== Exercise goal ==
Once the pictures have been set aside, copy every remaining entry exactly.

== Source data ==
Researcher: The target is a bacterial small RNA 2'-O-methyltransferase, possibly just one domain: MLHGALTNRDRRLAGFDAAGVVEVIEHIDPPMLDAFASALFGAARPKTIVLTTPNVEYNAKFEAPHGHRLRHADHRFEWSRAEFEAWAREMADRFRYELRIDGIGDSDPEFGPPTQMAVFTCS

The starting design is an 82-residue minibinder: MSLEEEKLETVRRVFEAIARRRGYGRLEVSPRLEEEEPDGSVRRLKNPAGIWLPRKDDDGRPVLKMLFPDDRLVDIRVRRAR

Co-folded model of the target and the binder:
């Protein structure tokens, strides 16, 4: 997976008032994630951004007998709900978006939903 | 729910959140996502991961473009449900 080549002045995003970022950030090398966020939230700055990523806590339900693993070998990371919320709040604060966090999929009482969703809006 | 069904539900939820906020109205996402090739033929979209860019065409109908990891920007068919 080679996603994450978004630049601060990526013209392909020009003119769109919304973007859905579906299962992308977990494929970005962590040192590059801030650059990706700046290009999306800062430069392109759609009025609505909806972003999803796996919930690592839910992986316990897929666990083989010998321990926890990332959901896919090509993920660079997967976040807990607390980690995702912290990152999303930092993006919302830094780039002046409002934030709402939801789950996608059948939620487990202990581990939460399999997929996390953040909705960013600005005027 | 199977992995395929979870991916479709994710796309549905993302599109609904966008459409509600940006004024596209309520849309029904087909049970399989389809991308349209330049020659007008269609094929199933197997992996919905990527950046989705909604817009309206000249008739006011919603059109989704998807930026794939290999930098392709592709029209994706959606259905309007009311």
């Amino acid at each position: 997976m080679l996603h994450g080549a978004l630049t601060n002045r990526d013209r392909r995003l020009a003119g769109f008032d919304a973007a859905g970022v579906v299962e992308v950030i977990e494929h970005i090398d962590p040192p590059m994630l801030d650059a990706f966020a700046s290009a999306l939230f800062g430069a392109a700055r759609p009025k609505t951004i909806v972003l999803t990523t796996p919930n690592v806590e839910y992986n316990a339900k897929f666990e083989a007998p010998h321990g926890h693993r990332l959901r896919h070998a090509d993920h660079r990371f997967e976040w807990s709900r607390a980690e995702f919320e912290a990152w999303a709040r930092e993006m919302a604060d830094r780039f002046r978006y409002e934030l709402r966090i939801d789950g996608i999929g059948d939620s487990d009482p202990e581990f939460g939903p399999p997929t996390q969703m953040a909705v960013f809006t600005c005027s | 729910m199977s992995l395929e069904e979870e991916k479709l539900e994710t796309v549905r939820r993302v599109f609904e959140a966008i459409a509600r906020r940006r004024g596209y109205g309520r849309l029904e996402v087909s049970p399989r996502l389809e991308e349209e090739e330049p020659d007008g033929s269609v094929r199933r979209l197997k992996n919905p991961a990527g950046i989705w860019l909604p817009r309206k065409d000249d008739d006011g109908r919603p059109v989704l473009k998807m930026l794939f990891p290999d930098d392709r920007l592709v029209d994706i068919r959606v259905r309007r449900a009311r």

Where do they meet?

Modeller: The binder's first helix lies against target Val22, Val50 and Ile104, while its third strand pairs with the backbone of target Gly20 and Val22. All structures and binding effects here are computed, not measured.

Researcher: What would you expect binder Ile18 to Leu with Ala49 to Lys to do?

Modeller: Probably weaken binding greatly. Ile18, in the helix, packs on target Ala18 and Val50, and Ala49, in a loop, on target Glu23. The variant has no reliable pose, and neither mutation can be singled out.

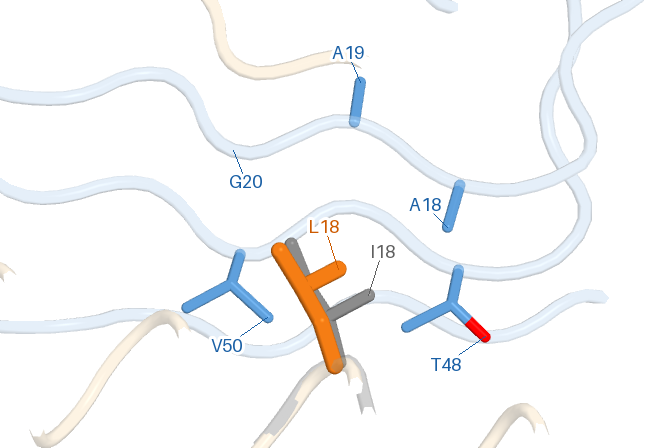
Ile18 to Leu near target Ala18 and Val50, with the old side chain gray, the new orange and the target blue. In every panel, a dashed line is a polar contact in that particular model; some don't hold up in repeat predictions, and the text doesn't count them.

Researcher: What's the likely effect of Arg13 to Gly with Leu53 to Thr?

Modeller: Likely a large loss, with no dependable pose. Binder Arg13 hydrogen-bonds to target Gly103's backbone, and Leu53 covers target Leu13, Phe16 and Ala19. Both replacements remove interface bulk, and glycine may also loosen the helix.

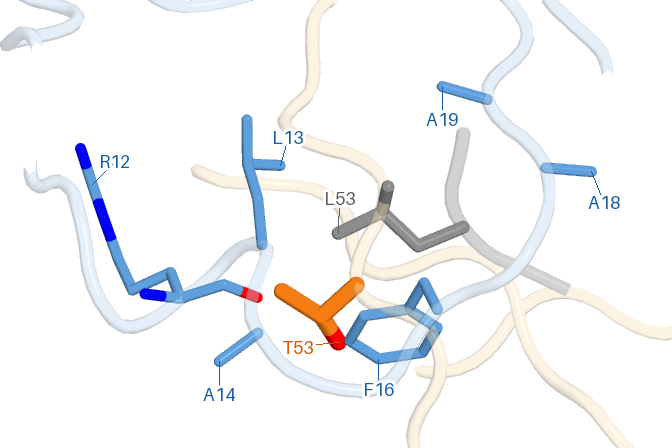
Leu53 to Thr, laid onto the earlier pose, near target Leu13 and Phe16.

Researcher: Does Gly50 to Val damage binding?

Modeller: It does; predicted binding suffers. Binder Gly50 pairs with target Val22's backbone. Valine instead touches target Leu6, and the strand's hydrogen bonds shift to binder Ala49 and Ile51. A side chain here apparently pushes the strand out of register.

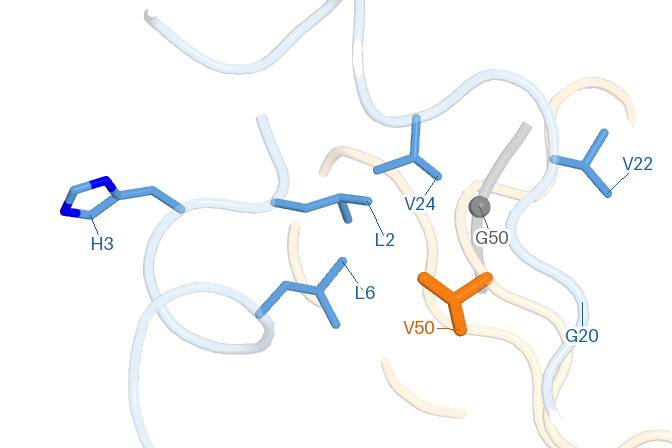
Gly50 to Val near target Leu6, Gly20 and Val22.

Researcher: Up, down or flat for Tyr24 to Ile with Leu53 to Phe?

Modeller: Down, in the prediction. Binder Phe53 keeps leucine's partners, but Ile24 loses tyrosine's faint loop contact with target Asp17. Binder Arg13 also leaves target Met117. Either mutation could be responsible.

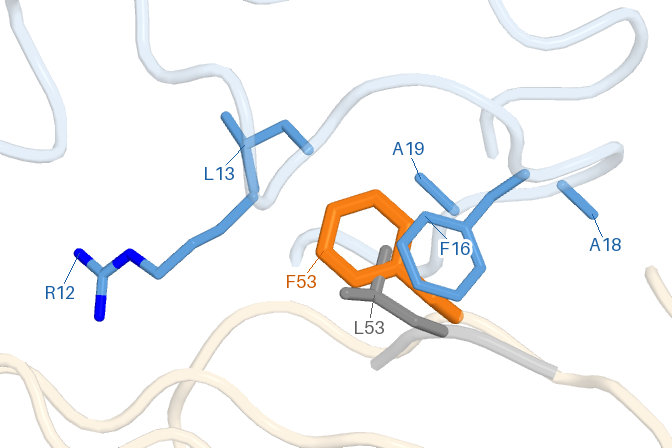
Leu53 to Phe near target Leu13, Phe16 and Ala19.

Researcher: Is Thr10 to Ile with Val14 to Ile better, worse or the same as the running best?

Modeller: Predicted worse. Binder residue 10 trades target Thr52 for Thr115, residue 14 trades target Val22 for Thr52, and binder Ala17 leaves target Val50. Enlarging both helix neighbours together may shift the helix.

== Expected answer ==
Researcher: The target is a bacterial small RNA 2'-O-methyltransferase, possibly just one domain: MLHGALTNRDRRLAGFDAAGVVEVIEHIDPPMLDAFASALFGAARPKTIVLTTPNVEYNAKFEAPHGHRLRHADHRFEWSRAEFEAWAREMADRFRYELRIDGIGDSDPEFGPPTQMAVFTCS

The starting design is an 82-residue minibinder: MSLEEEKLETVRRVFEAIARRRGYGRLEVSPRLEEEEPDGSVRRLKNPAGIWLPRKDDDGRPVLKMLFPDDRLVDIRVRRAR

Co-folded model of the target and the binder:
């Protein structure tokens, strides 16, 4: 997976008032994630951004007998709900978006939903 | 729910959140996502991961473009449900 080549002045995003970022950030090398966020939230700055990523806590339900693993070998990371919320709040604060966090999929009482969703809006 | 069904539900939820906020109205996402090739033929979209860019065409109908990891920007068919 080679996603994450978004630049601060990526013209392909020009003119769109919304973007859905579906299962992308977990494929970005962590040192590059801030650059990706700046290009999306800062430069392109759609009025609505909806972003999803796996919930690592839910992986316990897929666990083989010998321990926890990332959901896919090509993920660079997967976040807990607390980690995702912290990152999303930092993006919302830094780039002046409002934030709402939801789950996608059948939620487990202990581990939460399999997929996390953040909705960013600005005027 | 199977992995395929979870991916479709994710796309549905993302599109609904966008459409509600940006004024596209309520849309029904087909049970399989389809991308349209330049020659007008269609094929199933197997992996919905990527950046989705909604817009309206000249008739006011919603059109989704998807930026794939290999930098392709592709029209994706959606259905309007009311």
């Amino acid at each position: 997976m080679l996603h994450g080549a978004l630049t601060n002045r990526d013209r392909r995003l020009a003119g769109f008032d919304a973007a859905g970022v579906v299962e992308v950030i977990e494929h970005i090398d962590p040192p590059m994630l801030d650059a990706f966020a700046s290009a999306l939230f800062g430069a392109a700055r759609p009025k609505t951004i909806v972003l999803t990523t796996p919930n690592v806590e839910y992986n316990a339900k897929f666990e083989a007998p010998h321990g926890h693993r990332l959901r896919h070998a090509d993920h660079r990371f997967e976040w807990s709900r607390a980690e995702f919320e912290a990152w999303a709040r930092e993006m919302a604060d830094r780039f002046r978006y409002e934030l709402r966090i939801d789950g996608i999929g059948d939620s487990d009482p202990e581990f939460g939903p399999p997929t996390q969703m953040a909705v960013f809006t600005c005027s | 729910m199977s992995l395929e069904e979870e991916k479709l539900e994710t796309v549905r939820r993302v599109f609904e959140a966008i459409a509600r906020r940006r004024g596209y109205g309520r849309l029904e996402v087909s049970p399989r996502l389809e991308e349209e090739e330049p020659d007008g033929s269609v094929r199933r979209l197997k992996n919905p991961a990527g950046i989705w860019l909604p817009r309206k065409d000249d008739d006011g109908r919603p059109v989704l473009k998807m930026l794939f990891p290999d930098d392709r920007l592709v029209d994706i068919r959606v259905r309007r449900a009311r």

Where do they meet?

Modeller: The binder's first helix lies against target Val22, Val50 and Ile104, while its third strand pairs with the backbone of target Gly20 and Val22. All structures and binding effects here are computed, not measured.

Researcher: What would you expect binder Ile18 to Leu with Ala49 to Lys to do?

Modeller: Probably weaken binding greatly. Ile18, in the helix, packs on target Ala18 and Val50, and Ala49, in a loop, on target Glu23. The variant has no reliable pose, and neither mutation can be singled out.

Ile18 to Leu near target Ala18 and Val50, with the old side chain gray, the new orange and the target blue. In every panel, a dashed line is a polar contact in that particular model; some don't hold up in repeat predictions, and the text doesn't count them.

Researcher: What's the likely effect of Arg13 to Gly with Leu53 to Thr?

Modeller: Likely a large loss, with no dependable pose. Binder Arg13 hydrogen-bonds to target Gly103's backbone, and Leu53 covers target Leu13, Phe16 and Ala19. Both replacements remove interface bulk, and glycine may also loosen the helix.

Leu53 to Thr, laid onto the earlier pose, near target Leu13 and Phe16.

Researcher: Does Gly50 to Val damage binding?

Modeller: It does; predicted binding suffers. Binder Gly50 pairs with target Val22's backbone. Valine instead touches target Leu6, and the strand's hydrogen bonds shift to binder Ala49 and Ile51. A side chain here apparently pushes the strand out of register.

Gly50 to Val near target Leu6, Gly20 and Val22.

Researcher: Up, down or flat for Tyr24 to Ile with Leu53 to Phe?

Modeller: Down, in the prediction. Binder Phe53 keeps leucine's partners, but Ile24 loses tyrosine's faint loop contact with target Asp17. Binder Arg13 also leaves target Met117. Either mutation could be responsible.

Leu53 to Phe near target Leu13, Phe16 and Ala19.

Researcher: Is Thr10 to Ile with Val14 to Ile better, worse or the same as the running best?

Modeller: Predicted worse. Binder residue 10 trades target Thr52 for Thr115, residue 14 trades target Val22 for Thr52, and binder Ala17 leaves target Val50. Enlarging both helix neighbours together may shift the helix.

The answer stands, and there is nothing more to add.